Unfortunately, Good Luck, Have Fun, Don’t Die far exceeds its LOL So Random allowance by the end, and it’s ultimately just not very good. Gore Verbinski has made exactly one fully satisfying film to date (Mouse Hunt, duh), and ever since then he can only manage to stage extravagant disappointments that almost kinda-sorta work if you squint at them from the right angle, among which Good Luck is no exception. He has a very Baz Luhrmann-coded career in that way (Strictly Ballroom, duh). Charli XCX’s movie is much less ambitious and, thus, has a much easier path to success.
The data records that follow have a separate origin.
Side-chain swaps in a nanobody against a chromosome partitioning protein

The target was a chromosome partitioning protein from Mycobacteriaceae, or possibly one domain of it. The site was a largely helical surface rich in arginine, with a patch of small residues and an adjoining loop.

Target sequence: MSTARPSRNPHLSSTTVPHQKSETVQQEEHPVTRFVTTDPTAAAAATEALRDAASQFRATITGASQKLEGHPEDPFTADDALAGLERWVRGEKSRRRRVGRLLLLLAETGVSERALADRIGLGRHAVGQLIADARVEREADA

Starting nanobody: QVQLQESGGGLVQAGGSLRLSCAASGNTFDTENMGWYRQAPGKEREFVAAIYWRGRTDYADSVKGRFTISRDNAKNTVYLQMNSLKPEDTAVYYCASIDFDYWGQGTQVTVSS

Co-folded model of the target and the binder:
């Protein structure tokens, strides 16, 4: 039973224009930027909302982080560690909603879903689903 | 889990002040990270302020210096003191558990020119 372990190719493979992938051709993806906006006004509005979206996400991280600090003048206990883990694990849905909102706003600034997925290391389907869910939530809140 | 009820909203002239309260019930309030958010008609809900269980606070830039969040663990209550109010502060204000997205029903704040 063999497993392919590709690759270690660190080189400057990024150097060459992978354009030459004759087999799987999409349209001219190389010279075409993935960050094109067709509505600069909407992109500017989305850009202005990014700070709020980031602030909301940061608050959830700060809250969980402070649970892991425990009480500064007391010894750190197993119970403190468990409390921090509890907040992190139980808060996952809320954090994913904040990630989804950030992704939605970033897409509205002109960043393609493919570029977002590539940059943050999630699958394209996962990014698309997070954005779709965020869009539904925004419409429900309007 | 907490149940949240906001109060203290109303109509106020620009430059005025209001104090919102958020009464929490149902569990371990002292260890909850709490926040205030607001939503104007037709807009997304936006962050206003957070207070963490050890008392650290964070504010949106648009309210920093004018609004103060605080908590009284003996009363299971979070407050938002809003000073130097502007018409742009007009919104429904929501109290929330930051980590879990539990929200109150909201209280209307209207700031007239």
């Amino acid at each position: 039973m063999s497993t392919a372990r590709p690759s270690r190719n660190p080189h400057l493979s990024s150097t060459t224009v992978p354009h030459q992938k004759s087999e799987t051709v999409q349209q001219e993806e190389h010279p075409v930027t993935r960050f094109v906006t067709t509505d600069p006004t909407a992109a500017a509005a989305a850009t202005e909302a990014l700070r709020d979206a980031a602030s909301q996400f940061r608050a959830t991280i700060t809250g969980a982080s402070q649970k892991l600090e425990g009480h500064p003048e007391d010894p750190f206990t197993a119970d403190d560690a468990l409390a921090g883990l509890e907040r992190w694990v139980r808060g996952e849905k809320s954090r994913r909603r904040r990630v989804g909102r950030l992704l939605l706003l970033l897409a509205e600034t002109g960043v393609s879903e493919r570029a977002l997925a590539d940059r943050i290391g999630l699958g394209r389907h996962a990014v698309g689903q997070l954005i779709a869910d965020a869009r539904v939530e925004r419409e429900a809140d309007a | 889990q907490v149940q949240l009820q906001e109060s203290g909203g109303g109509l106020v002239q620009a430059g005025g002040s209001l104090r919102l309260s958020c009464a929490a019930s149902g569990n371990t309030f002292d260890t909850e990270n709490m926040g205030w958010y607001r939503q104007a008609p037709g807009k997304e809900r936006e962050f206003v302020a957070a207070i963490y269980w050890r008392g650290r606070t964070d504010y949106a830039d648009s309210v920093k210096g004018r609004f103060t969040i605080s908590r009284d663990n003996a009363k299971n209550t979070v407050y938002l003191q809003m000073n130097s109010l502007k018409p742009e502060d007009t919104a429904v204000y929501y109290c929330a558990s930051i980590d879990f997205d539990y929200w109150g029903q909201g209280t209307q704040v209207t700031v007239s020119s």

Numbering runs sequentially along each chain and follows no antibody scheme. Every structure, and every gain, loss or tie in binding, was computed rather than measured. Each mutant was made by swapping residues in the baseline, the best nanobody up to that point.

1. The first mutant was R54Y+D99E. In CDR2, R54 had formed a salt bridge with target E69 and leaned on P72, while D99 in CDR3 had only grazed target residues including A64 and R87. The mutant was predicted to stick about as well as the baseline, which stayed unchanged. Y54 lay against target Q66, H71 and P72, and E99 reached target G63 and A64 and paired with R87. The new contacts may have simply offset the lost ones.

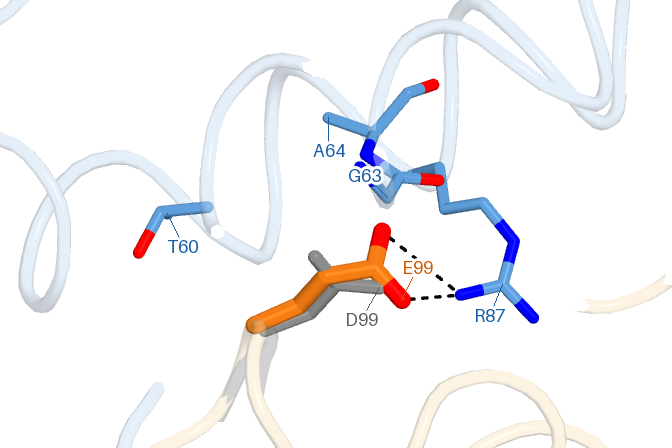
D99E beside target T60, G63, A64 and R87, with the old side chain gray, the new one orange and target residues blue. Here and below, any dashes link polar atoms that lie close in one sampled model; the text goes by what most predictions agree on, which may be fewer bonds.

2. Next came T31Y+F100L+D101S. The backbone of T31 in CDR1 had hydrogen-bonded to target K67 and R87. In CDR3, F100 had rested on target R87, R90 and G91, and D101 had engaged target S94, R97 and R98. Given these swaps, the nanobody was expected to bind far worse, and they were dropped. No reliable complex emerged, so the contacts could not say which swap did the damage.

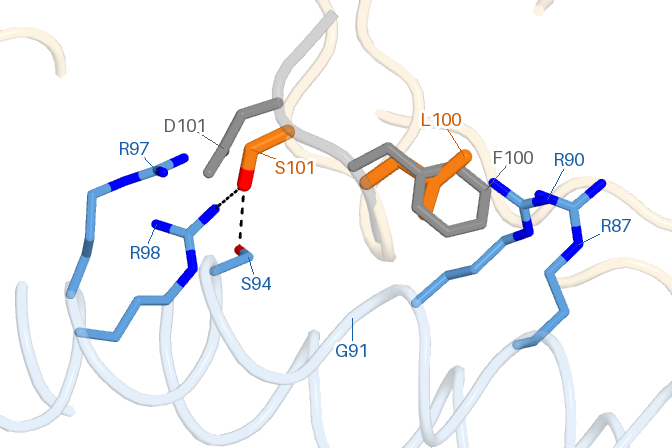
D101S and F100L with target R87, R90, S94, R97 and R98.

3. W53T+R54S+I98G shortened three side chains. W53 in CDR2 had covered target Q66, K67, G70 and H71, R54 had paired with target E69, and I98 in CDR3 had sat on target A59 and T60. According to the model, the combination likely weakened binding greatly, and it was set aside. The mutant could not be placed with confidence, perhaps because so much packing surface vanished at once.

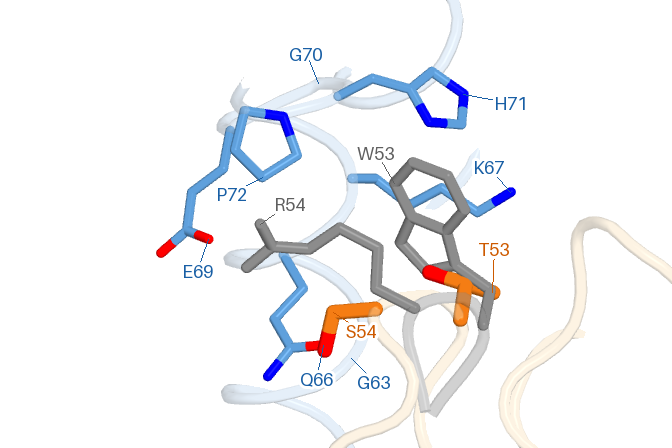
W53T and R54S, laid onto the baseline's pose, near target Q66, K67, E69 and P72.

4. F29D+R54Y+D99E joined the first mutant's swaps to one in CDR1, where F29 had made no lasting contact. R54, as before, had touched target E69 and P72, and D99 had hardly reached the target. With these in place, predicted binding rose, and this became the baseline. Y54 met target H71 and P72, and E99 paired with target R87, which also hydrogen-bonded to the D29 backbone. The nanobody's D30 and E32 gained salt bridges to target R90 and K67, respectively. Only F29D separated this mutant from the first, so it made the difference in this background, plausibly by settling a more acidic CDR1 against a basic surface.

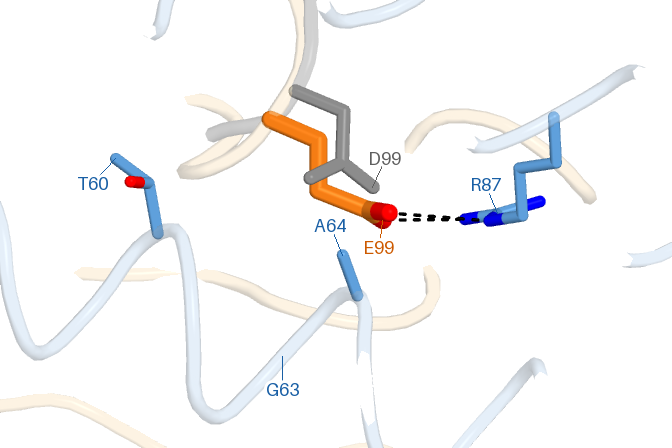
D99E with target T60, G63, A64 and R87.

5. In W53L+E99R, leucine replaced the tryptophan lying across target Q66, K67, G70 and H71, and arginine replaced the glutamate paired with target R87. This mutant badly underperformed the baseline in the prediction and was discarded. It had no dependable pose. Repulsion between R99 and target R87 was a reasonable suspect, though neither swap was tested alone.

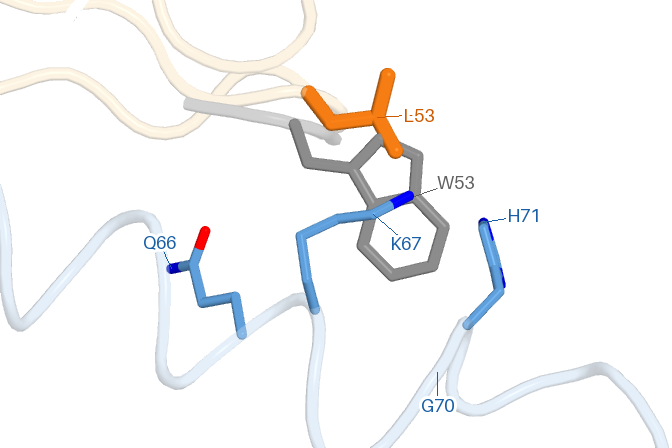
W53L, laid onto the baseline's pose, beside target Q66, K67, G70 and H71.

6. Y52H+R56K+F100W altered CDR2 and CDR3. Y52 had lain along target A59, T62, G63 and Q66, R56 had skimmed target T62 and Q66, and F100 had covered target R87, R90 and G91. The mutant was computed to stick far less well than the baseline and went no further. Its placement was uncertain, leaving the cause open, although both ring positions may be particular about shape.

One of The Moment‘s more reliably successful gags is the way luxury brands, hotel chains, and sponsorship deals are announced in the strobe-lit block text that has accompanied all of Charli’s recent concert performances, very directly using her art to advertise corporate products. Most of the film is shot in the grainy, low-lighting texture of modern fly-on-the-wall documentaries, and most of the humor registers as similarly low-key. That makes for a much less ambitious source of comedy than the anything-can-happen-at-any-moment zaniness of Good Luck, which works up an excess of flop sweat while scrambling across Los Angeles in search of the next randomized Mad Libs punchline. For all of the ways Verbinksi’s latest might disappoint as a comedy, however, it’s easy enough to get behind its resentful messaging about how our culture-wide smartphone addiction has “robbed us all of our dignity and turned us into children.” Despite all of its cutesy visual gags, dirt-cheap guitar riffs, and Deadpool-level ultra sarcasm, it’s at least pointing its finger at the right cultural boogeyman. Corporate advertising is going to kill us all, and we’re inviting more of it into our brains every second we spend looking at our phones. Now excuse me while I check every local cinema’s website to plan what showtimes I will purchase tickets for next.